Сны Персефоны | страница 14



— Бог и сам начинает забывать, зачем он здесь. Забывать о своей божественности. Теряет способности. И становится…

— … смертным, — холодея, заканчиваю я.

— Да, — глухо отзывается Аид. — А мы-то наивно полагали, что нашей погибелью станут гиганты.

С гигантами было легче: там мы знали, против кого сражаемся и какова их конечная цель. Тут же — приходится воевать с незримым противником, разум, которого, потёмки.

— Невидимка против невидимки, — невесело иронизирую я, намекая на шлем невидимости моего мужа.

— Мне бы зацепку. Хоть какую-то. Кто и зачем, — почти с отчаянием произносит он.

Я протягиваю руку, касаюсь его жёстких тёмных, как сам мрак, волос, спускаюсь на скулу, веду пальцем по щеке.

Мой муж не блистает яркой красотой олимпийцев. Скорее его черты резкие, даже немного грубые. И, в сочетании с обычно мрачным, холодно-надменным выражением лица и нелюдимостью, производят почти отталкивающие впечатление. Из-за чего его даже на Олимпе сторонятся и ненавидят: там не любят непривлекательных. Это для олимпийцев почти грех. Но для меня Аид вот уже несколько тысяч лет — самый красивый мужчина во вселенной.

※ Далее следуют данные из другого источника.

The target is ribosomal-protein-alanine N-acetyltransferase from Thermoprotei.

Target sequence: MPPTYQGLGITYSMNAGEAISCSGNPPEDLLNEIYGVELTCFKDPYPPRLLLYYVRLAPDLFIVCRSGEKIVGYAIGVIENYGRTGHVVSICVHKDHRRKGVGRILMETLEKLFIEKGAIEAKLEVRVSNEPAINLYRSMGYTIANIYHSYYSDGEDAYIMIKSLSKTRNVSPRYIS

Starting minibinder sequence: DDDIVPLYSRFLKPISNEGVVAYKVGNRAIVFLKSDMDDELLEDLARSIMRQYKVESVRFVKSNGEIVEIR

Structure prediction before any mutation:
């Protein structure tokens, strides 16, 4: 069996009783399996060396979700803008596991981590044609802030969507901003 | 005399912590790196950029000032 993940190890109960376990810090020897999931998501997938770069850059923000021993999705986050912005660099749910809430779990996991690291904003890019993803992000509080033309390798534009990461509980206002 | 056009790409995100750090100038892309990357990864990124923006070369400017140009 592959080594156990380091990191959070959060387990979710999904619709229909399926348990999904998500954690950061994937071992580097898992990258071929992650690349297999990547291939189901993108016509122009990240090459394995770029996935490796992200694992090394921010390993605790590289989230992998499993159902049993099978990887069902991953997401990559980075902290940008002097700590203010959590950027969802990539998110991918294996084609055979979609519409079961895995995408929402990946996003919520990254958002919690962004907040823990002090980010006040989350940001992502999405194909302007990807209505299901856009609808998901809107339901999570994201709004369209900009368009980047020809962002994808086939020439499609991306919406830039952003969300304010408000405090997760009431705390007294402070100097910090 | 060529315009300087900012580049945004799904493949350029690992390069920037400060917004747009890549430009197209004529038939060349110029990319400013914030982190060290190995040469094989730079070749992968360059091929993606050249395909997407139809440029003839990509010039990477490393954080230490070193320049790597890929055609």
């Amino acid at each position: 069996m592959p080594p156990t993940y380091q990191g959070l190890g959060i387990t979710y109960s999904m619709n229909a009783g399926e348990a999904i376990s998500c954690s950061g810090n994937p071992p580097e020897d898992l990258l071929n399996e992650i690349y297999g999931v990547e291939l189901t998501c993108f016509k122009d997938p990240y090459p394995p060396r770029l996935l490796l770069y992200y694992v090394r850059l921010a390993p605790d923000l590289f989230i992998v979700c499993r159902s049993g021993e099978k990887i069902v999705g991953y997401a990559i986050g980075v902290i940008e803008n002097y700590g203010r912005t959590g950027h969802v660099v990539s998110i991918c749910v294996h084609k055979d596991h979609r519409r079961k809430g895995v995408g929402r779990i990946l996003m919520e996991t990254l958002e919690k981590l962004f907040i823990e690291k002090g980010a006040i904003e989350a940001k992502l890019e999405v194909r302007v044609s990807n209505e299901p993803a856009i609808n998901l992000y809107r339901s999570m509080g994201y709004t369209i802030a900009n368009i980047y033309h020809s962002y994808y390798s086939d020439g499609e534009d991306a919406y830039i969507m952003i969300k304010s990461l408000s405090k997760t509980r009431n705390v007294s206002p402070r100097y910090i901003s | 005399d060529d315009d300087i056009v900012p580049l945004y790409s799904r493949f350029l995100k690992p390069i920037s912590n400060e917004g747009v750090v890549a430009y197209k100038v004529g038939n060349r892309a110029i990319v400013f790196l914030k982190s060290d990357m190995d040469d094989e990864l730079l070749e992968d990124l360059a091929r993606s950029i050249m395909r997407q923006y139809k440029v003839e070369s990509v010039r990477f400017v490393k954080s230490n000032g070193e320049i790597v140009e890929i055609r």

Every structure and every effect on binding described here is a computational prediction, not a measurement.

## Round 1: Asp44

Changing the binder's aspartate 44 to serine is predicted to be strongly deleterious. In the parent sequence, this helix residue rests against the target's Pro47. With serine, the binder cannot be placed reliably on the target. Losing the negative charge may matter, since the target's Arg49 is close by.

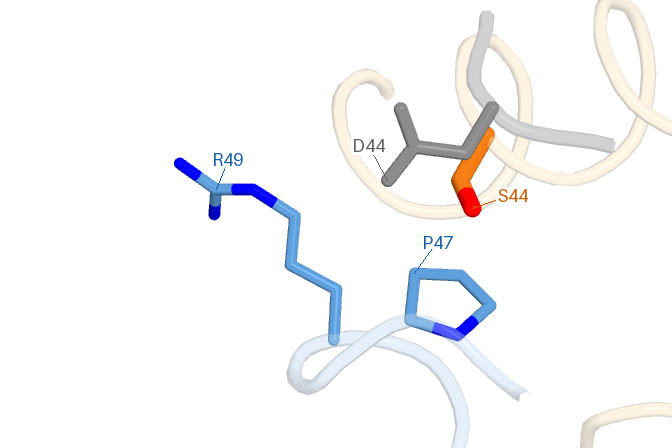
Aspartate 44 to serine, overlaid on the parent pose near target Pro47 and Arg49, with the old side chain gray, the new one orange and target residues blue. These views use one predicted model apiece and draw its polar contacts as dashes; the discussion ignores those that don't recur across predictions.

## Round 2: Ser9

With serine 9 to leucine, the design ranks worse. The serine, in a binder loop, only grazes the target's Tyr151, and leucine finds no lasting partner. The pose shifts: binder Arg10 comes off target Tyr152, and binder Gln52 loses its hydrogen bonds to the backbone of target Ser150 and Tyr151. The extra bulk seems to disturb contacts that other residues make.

Он перехватывает мою руку, целует, прижимает к щеке, устало прикрывая глаза. А я любуюсь тем, как густые тёмные ресницы отбрасывают тени на высокие скулы.

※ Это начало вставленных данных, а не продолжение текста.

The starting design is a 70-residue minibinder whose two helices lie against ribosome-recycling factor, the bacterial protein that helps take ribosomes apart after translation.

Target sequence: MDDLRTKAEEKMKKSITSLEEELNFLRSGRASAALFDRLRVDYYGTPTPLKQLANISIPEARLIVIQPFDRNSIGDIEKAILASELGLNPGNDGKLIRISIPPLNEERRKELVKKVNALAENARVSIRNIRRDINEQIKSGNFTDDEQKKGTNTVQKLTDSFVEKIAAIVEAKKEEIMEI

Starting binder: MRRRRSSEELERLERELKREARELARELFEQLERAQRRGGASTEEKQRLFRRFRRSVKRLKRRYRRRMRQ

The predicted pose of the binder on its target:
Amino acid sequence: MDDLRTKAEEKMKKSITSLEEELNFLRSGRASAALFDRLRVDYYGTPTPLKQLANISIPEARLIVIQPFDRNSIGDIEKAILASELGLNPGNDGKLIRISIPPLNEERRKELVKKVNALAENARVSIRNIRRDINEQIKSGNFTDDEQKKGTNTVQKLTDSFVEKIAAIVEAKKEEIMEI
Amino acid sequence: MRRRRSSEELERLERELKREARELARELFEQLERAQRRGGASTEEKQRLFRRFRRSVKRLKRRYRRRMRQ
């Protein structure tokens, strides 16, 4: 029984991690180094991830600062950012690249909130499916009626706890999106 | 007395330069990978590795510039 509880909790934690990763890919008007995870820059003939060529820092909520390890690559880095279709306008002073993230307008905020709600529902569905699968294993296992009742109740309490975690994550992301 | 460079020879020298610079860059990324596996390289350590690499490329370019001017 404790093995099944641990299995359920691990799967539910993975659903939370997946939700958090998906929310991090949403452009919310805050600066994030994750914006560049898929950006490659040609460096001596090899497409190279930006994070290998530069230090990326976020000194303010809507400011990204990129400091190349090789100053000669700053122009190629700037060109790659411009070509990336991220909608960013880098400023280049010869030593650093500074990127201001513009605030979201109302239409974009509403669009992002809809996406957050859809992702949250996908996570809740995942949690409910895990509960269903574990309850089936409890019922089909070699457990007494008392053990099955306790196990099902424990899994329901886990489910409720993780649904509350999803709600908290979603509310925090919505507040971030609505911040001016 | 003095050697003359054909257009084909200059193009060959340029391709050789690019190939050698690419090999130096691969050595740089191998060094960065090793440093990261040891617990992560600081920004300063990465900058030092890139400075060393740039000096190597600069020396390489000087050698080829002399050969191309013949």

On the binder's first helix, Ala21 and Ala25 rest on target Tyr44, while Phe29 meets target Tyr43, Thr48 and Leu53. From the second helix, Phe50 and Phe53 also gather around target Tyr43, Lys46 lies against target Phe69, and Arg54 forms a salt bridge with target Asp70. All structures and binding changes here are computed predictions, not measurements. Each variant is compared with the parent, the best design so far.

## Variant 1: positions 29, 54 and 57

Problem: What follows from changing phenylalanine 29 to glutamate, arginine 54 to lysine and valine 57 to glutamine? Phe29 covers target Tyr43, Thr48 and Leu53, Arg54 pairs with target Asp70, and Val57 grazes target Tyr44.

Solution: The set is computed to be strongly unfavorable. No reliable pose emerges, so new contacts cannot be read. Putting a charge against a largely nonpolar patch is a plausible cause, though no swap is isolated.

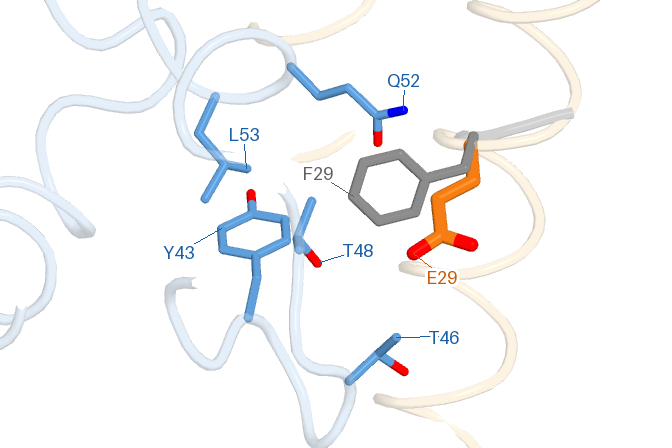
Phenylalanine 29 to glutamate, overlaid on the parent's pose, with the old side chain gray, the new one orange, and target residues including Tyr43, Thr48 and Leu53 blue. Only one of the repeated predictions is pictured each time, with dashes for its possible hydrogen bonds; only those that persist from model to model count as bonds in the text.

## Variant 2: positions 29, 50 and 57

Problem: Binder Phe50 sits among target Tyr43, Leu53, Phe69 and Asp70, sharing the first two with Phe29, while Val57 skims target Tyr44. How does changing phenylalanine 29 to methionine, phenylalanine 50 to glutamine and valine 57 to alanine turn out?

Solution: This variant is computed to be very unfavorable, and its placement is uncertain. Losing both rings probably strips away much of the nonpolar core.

— Что же мы теперь будем делать?

— Ждать, — едва слышно, на выдохе, — пока исчезнет ещё кто-нибудь.

Ожидание оказывается недолгим. Не успевает Аид договорить, как оставленный им на столе голограф вспыхивает голубым, и над столешницей появляется маленькая, полупрозрачная Афродита, словно изящная стеклянная статуэтка.

Захлёбываясь слезами, она сбивчиво рассказывает:

— Геба[4]… мы просто… по магазинам… а потом… я не успела оглянуться… исчезла…

Аид подбирается, как хищник перед прыжком.

— Оставайся, где стоишь, — рявкает он.

И Афродита, округлив испуганные, лазурные, как безоблачное небо, глаза, кивает, отчего золотистые кудряшки, обрамляющие идеальное, кукольное личико, смешно подпрыгивают. Я отмечаю это, хотя веселится сейчас вроде не с руки.

— Загрей! — на крик отца сын выскакивает, будто из-под земли. — Ты за старшего. Докладываешь мне, что происходит, каждые десять минут. Если с матерью…

Загрей, который всё это время, вытянувшись во фрунт, чеканит на каждый приказ: «Да, Владыка», на последней фразе хмыкает и говорит:

— Последнее мог бы не добавлять.

— Я рад, что ты всё понял, — говорит Аид, наклоняясь, целует меня в макушку, и уносится в чёрном вихре.